Должно быть,     тело пишем,    оно касается (обязано) земли,

и лапы — шумом веток, на    тяге неорганического сердца —

оставлены собой ходить,    без начала, без конца, без

хвоста и пасти, головы.       Один хрипящий лай:     не-

платоническая, дурно скроенная тварь. И в преддверии

завтрашнего дня: кто́ красный рот бессонных фонарей

целует,     кто́ почки вербы,     предупреждая лихорадку,

на дно желудка отправляет, кто́ ногти заплетает в косы, —

                 так в руках перебирают все имена гонимых блох.

iv.

               Отпугивает хищников гласных долгота,     продолжение

рта,    а птенцы из камуфляжа поджигают гнезда.     За плоскостью

доносится война.    Вот сложат руки и уверуют теперь,    в профиль

походя на буквы,      что наугад достают из словаря,     или раз-

множенные грядущим сном пучки волос.    И ничего, что говорило

бы о пролитом на землю семени, о жесте и пыльце цветочной,

кроме насекомых ног,    обращенных по направлению к земле

обетованной. Пусть даже завтра двери перестанут открываться

или дитя не прорастет ни вверх, ни вниз, отмечая апострофом,

запятой, как плод носимый, образ места, облюбованный

                     минус-травой.

v.

                   Статуи есть полые,    бесполые, а кого — кормят моря,

другие — птиц уловляют,       чья маскировка не только отвлекает,

но и призывает.     Чего не знали мы, пока темнела всякая кора.

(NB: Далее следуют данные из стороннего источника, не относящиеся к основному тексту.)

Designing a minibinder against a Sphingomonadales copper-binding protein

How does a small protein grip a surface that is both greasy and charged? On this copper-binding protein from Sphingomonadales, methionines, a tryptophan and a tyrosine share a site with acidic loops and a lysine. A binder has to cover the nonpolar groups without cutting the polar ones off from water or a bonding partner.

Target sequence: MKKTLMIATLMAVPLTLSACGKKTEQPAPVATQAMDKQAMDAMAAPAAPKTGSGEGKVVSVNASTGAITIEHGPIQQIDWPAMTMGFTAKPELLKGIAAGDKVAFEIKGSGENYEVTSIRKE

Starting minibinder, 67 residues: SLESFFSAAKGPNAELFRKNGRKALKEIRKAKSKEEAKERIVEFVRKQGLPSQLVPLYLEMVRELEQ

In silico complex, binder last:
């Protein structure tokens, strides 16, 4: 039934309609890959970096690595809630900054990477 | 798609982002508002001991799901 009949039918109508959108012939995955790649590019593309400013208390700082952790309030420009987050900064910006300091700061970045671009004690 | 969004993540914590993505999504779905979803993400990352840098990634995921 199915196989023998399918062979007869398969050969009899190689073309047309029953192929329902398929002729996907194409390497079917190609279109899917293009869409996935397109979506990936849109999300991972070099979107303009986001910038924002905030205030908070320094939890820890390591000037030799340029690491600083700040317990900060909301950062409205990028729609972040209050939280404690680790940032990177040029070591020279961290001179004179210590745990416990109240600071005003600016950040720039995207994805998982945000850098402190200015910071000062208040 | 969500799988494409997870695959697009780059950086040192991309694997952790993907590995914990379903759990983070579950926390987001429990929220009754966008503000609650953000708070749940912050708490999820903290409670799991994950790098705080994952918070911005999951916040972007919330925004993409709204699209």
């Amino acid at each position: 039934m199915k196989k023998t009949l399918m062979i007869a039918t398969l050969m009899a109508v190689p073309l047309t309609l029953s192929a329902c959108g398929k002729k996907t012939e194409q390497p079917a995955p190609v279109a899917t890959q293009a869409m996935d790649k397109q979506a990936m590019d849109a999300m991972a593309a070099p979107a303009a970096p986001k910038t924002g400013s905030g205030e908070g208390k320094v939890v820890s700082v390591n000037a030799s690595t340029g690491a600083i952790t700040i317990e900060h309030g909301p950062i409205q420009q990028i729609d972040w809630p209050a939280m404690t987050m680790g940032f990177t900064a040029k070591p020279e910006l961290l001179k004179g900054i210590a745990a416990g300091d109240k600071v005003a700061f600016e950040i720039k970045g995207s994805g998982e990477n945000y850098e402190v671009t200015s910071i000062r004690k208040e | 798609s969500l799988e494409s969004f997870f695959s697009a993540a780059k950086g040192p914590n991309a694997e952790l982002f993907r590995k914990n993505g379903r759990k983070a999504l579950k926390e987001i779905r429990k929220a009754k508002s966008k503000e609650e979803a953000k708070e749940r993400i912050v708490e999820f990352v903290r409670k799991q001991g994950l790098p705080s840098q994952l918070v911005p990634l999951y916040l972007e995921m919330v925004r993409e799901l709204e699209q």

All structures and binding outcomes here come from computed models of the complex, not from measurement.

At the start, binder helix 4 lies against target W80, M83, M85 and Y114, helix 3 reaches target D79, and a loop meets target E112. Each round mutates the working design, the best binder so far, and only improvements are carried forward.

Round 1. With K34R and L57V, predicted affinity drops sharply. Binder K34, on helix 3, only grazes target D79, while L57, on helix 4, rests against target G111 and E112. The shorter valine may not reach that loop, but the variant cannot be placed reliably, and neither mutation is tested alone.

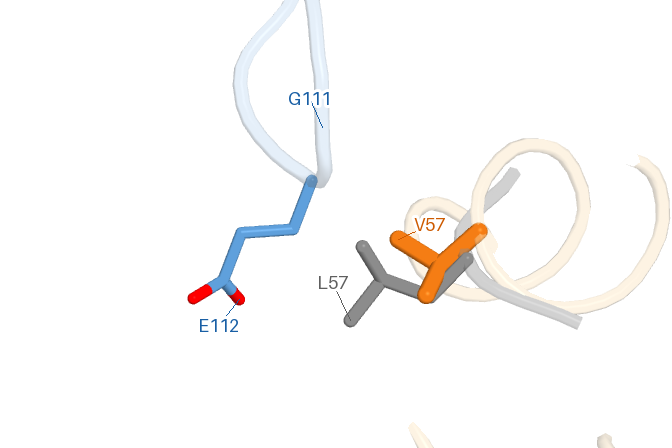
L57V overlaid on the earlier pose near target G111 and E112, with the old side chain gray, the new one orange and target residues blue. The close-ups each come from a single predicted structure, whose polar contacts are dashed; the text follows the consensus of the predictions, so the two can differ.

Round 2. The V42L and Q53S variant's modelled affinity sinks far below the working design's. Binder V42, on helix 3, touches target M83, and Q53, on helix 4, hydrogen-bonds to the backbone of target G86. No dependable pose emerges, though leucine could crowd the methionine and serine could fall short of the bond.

От снега фабрик с преобладанием черного пигмента.    Тогда и выпал —

меланизм машин?   рабочих?   электричеств? — темный —

в период полураспада — березы-мотылька,    скулеж железа настоялся,

а вой псиноголовых колоннообразной пустотой повис. Что делать, если

день поминовения всякий раз таков:    память усеченных чтят,

и не так ведь далеко они, откуда долетает крик:    вопреки-напев

                  глухой, как бык ревущий,    тянут свой,    сжав кулаками рты.

vi.

                    В техническом что человеческого есть,

на закате века спросишь, превращаясь, обожес-

твляемый пастух, губами дверь толкая,     воздухи,

в которых повисает абстракция прощания,   ад-

ресованная людьми железа вам,     железные деревья,

что подавали знаки.          С тех пор, как перестали,

подсчитывают гнезда,    оставленные ими, вымершим видом

людей жатв, и складки драпировки завесы из объектов

(соха, лущильник,    борона, реестр семейства травянистых),

скрывавшей средний полдень,    ребра руин послевоенных

                  и огрызки рубительных машин.

vii.

                Распускаясь как фасетки, как прополис и вода,   ты —

в комнатах-заглазья — превращаешься в легенду о шелестящем

в ушах ветре,    что уравнивает,     сравнивает вращение колеса

и солнца, колеса и скорбных глаз, в напев впадающих

об облаке микробов, первых ветвях, переэкспонированных в свете

утра, в свете слепка ткани.             Дерево, оно же продолжает быть

тогда,   когда никто не воспринимает,   и она ему читает, выясняя,

как опоры кроны определят себя среди полей

                уложенной страницы, где укладывались спать.